In the entries below, find the line with "Engineer: From there, what" and the line with "Engineer: And D17->Q, A53->M and Q57->M?", then retype both and everything between them exactly. Do not copy the pictures.

────────────────────

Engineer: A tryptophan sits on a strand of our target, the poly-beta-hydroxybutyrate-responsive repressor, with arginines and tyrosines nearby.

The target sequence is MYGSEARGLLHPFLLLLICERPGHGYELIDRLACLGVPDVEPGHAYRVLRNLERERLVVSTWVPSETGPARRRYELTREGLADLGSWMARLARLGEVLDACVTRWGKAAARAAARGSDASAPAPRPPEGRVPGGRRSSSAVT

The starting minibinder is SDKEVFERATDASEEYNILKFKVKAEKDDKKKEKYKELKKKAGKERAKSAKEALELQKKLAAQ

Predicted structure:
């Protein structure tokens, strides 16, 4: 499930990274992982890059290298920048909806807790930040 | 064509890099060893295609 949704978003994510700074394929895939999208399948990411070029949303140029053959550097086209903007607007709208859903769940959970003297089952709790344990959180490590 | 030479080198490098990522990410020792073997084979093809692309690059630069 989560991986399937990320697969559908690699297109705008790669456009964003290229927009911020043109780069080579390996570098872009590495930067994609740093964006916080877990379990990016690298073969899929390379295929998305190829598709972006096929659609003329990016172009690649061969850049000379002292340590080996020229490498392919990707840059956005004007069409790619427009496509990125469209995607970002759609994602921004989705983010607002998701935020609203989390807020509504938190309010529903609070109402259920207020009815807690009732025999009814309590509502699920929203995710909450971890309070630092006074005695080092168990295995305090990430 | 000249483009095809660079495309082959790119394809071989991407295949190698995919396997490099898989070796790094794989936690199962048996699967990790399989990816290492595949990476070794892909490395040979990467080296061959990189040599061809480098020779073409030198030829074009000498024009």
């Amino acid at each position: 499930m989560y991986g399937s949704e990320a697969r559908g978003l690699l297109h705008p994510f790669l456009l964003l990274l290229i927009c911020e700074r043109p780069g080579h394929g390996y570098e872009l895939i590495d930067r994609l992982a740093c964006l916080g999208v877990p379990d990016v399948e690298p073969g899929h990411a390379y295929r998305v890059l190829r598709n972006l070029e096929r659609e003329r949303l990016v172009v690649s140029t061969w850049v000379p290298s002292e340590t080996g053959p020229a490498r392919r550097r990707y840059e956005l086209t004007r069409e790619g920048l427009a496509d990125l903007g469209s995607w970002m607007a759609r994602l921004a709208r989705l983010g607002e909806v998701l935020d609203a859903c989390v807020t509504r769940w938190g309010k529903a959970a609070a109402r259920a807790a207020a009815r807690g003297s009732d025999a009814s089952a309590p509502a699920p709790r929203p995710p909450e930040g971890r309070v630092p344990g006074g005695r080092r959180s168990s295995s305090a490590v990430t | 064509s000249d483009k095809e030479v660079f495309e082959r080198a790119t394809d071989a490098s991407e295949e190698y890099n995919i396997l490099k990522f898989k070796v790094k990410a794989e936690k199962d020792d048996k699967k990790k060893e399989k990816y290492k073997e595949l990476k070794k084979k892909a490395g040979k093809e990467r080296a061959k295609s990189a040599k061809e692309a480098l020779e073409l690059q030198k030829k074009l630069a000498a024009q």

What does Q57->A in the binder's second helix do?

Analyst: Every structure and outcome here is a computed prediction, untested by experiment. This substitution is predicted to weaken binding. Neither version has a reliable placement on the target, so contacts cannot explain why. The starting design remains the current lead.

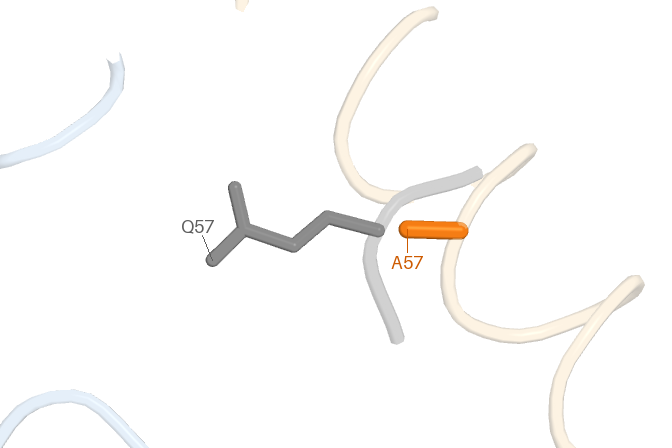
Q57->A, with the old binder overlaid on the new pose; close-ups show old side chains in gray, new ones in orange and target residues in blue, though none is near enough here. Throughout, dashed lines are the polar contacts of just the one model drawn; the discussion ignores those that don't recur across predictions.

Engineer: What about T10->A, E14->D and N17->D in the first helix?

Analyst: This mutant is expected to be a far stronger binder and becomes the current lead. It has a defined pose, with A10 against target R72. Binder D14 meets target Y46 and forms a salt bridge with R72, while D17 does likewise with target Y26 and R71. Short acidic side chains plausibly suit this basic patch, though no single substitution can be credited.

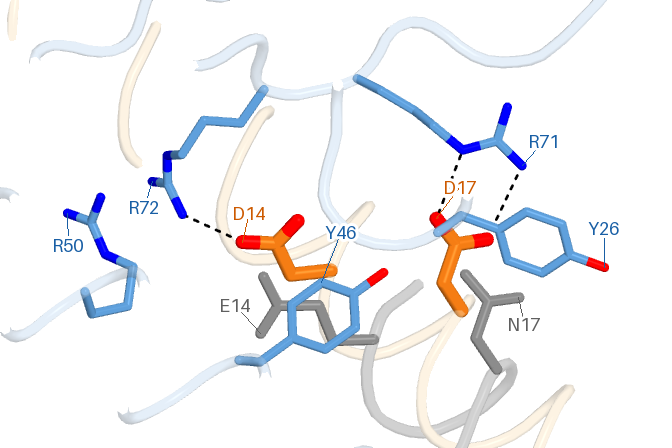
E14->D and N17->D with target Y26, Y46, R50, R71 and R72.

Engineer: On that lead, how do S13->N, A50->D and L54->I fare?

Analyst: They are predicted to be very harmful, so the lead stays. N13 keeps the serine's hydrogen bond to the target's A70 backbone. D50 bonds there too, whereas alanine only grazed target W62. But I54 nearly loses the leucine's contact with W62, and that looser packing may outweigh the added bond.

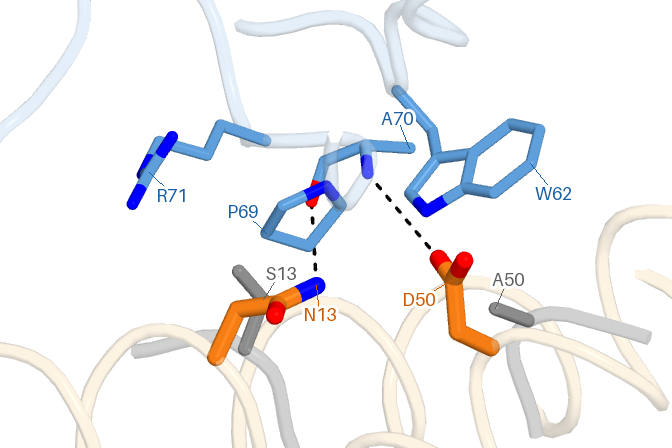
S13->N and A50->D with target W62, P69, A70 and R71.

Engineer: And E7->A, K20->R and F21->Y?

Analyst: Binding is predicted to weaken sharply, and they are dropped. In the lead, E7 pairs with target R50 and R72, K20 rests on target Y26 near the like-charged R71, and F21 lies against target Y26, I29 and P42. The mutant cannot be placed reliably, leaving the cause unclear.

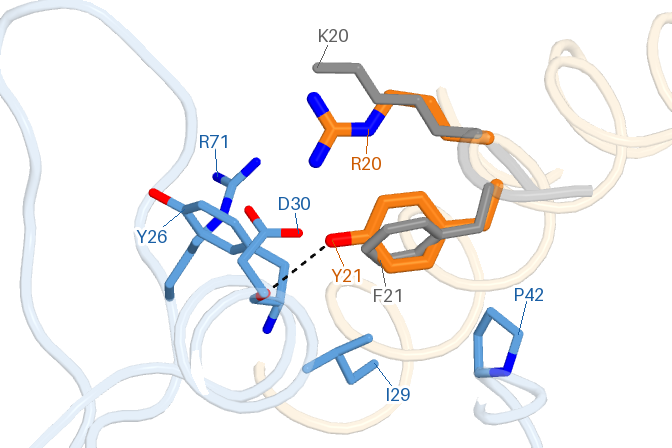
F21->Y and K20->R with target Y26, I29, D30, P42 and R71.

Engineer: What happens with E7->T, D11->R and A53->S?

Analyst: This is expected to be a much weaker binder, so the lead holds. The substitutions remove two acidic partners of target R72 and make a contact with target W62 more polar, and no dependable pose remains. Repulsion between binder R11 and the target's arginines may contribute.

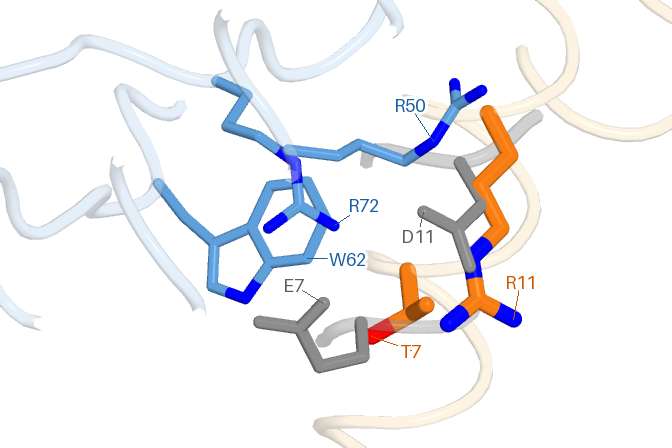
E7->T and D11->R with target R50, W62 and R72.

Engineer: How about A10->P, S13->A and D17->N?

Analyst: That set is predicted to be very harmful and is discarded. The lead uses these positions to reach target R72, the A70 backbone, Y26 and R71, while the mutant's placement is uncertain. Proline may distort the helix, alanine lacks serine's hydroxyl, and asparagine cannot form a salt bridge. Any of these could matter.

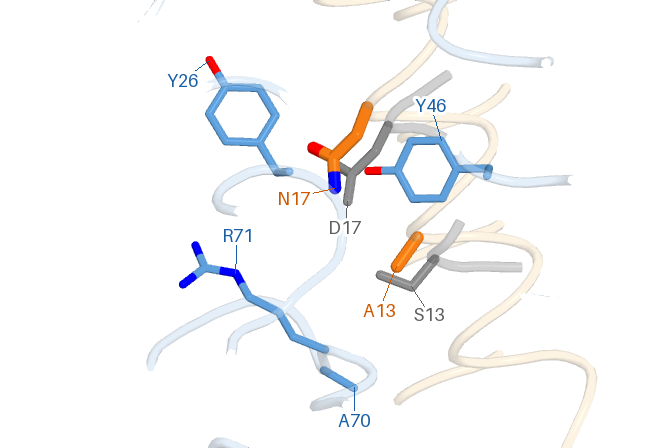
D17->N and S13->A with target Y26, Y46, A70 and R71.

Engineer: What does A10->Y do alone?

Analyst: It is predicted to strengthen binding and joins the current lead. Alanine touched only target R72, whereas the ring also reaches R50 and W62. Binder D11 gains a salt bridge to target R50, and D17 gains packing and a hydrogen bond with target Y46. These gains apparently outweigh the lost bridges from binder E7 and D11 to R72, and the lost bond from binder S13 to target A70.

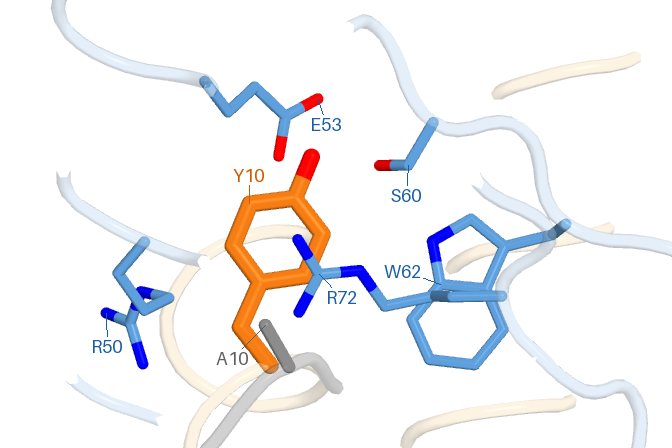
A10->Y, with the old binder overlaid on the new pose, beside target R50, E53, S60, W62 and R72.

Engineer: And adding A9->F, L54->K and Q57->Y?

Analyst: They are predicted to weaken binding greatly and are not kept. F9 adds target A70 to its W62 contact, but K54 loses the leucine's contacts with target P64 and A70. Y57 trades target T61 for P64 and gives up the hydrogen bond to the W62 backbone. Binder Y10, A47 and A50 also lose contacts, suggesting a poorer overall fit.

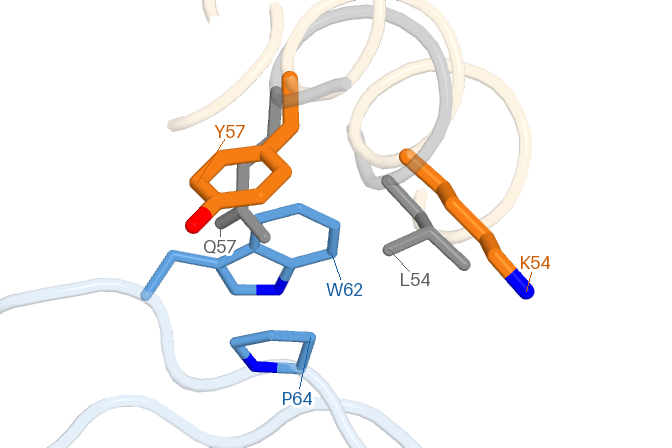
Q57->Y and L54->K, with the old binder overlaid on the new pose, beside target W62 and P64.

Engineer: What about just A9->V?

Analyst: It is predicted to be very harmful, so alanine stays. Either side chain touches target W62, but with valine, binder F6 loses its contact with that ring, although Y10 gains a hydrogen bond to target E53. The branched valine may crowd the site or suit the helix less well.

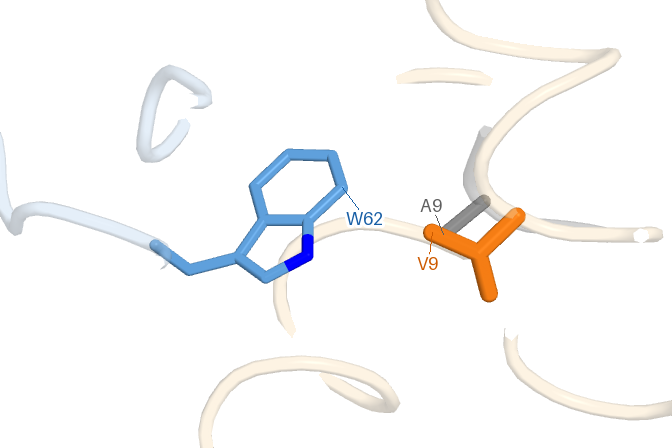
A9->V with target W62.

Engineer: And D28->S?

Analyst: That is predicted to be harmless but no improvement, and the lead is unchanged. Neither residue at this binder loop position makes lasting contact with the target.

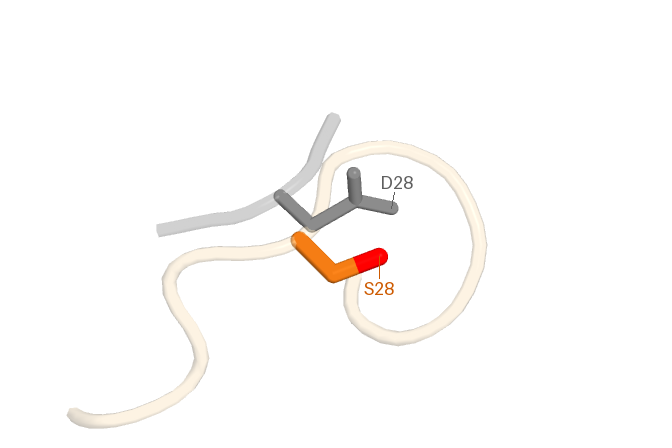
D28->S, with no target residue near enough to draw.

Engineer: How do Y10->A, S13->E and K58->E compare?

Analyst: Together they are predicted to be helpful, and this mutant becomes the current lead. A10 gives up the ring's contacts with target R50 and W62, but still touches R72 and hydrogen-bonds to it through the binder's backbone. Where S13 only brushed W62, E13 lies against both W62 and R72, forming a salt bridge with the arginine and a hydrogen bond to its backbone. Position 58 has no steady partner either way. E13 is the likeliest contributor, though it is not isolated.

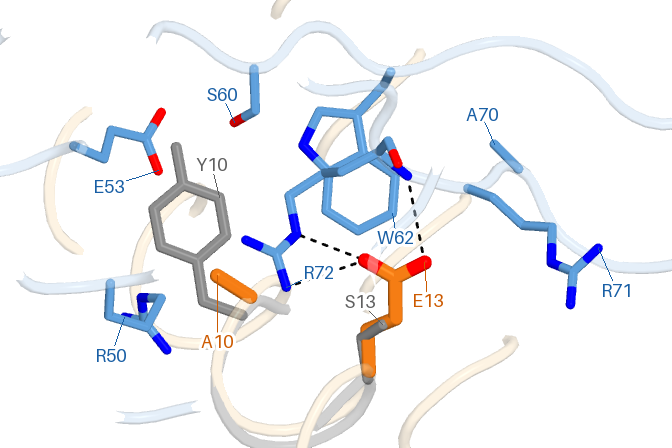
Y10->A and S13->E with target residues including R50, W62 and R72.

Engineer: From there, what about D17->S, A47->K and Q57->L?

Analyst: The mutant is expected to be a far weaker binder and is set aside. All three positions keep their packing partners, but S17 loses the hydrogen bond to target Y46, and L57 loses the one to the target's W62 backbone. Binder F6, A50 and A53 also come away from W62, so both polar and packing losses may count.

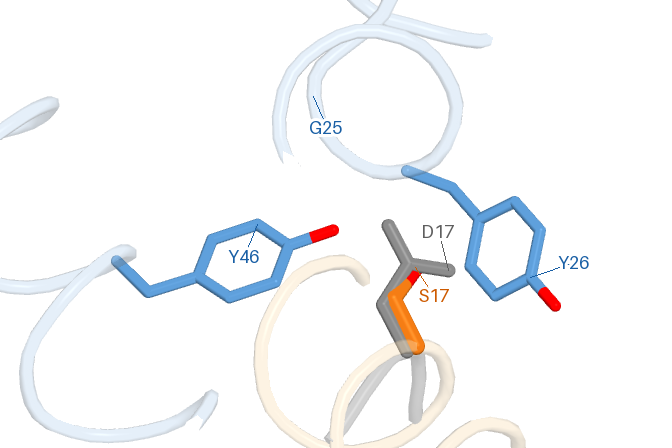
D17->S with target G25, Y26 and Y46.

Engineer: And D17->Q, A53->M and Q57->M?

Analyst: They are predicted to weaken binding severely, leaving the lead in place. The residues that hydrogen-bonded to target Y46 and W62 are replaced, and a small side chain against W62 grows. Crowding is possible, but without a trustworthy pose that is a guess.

────────────────────

— TASK SOLUTION —
Engineer: From there, what about D17->S, A47->K and Q57->L?

Analyst: The mutant is expected to be a far weaker binder and is set aside. All three positions keep their packing partners, but S17 loses the hydrogen bond to target Y46, and L57 loses the one to the target's W62 backbone. Binder F6, A50 and A53 also come away from W62, so both polar and packing losses may count.

D17->S with target G25, Y26 and Y46.

Engineer: And D17->Q, A53->M and Q57->M?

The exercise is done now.